§ **DATA**:
-------------------------

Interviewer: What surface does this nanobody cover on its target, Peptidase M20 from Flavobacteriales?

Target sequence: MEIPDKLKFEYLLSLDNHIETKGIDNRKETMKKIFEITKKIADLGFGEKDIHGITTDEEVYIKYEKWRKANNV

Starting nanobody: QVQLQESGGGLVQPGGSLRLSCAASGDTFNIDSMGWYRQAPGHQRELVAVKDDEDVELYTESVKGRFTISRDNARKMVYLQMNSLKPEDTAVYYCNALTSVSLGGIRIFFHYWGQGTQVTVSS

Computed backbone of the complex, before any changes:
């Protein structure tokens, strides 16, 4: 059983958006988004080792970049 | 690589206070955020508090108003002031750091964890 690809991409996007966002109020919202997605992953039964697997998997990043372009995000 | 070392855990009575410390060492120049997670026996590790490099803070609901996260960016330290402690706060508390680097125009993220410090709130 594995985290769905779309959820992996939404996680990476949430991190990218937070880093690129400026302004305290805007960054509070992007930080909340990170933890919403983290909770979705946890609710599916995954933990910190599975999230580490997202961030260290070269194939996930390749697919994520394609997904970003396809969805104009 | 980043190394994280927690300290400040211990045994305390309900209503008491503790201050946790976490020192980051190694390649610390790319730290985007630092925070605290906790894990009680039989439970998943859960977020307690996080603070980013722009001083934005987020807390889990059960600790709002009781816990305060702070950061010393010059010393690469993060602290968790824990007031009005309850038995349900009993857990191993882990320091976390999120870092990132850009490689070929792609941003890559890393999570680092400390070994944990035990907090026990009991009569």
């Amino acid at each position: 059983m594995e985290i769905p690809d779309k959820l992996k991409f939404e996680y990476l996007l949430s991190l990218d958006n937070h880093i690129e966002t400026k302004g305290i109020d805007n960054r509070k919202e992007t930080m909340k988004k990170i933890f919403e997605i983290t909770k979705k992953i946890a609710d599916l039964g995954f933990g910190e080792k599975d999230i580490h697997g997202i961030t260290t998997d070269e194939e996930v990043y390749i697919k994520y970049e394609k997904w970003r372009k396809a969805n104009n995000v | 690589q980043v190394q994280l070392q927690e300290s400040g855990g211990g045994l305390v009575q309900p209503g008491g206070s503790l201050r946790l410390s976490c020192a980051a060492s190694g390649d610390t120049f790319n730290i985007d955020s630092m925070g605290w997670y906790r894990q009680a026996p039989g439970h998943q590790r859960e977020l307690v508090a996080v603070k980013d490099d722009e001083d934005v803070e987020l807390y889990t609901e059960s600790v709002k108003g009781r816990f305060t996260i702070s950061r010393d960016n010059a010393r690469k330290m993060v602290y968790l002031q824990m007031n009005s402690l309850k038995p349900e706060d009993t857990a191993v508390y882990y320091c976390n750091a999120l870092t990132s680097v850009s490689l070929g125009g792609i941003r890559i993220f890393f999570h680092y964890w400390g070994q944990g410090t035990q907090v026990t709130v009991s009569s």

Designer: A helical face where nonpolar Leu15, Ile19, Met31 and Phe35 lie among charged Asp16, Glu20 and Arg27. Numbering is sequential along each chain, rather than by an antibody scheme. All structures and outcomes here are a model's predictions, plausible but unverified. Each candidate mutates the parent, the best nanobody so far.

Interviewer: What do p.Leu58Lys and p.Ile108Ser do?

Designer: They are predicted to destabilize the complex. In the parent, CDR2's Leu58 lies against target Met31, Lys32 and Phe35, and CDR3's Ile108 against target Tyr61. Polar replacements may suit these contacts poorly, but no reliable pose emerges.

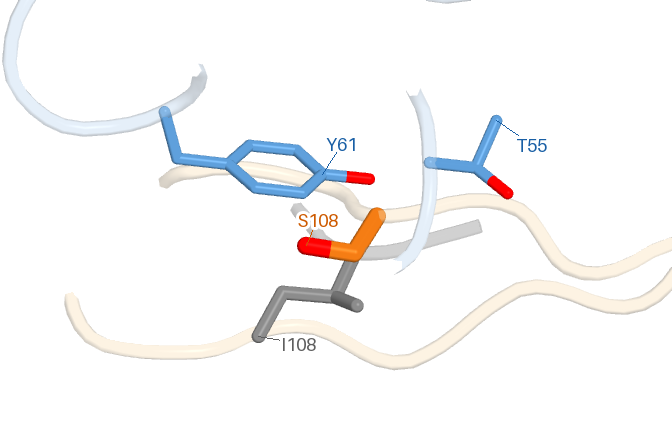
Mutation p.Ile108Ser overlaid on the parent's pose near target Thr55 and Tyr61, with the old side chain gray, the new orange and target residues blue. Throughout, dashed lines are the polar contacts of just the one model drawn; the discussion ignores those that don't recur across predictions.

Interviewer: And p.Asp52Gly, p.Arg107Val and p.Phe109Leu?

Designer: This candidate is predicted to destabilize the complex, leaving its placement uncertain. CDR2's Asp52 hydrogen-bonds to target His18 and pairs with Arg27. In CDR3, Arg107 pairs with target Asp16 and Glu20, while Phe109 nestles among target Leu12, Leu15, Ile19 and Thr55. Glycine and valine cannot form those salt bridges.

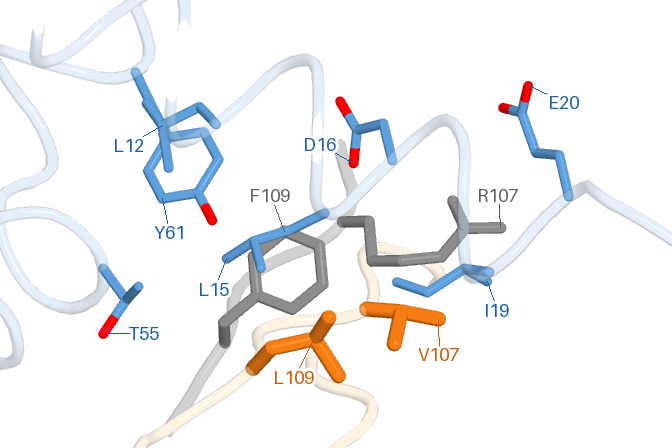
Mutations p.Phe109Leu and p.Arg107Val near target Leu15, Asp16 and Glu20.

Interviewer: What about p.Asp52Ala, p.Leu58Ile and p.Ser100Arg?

-------------------------

§ **REQUIRED WORK**:
Going through the entries above, report how many lines include the string "Interviewer". The number alone is the answer.

§ **WORKED SOLUTION**:
4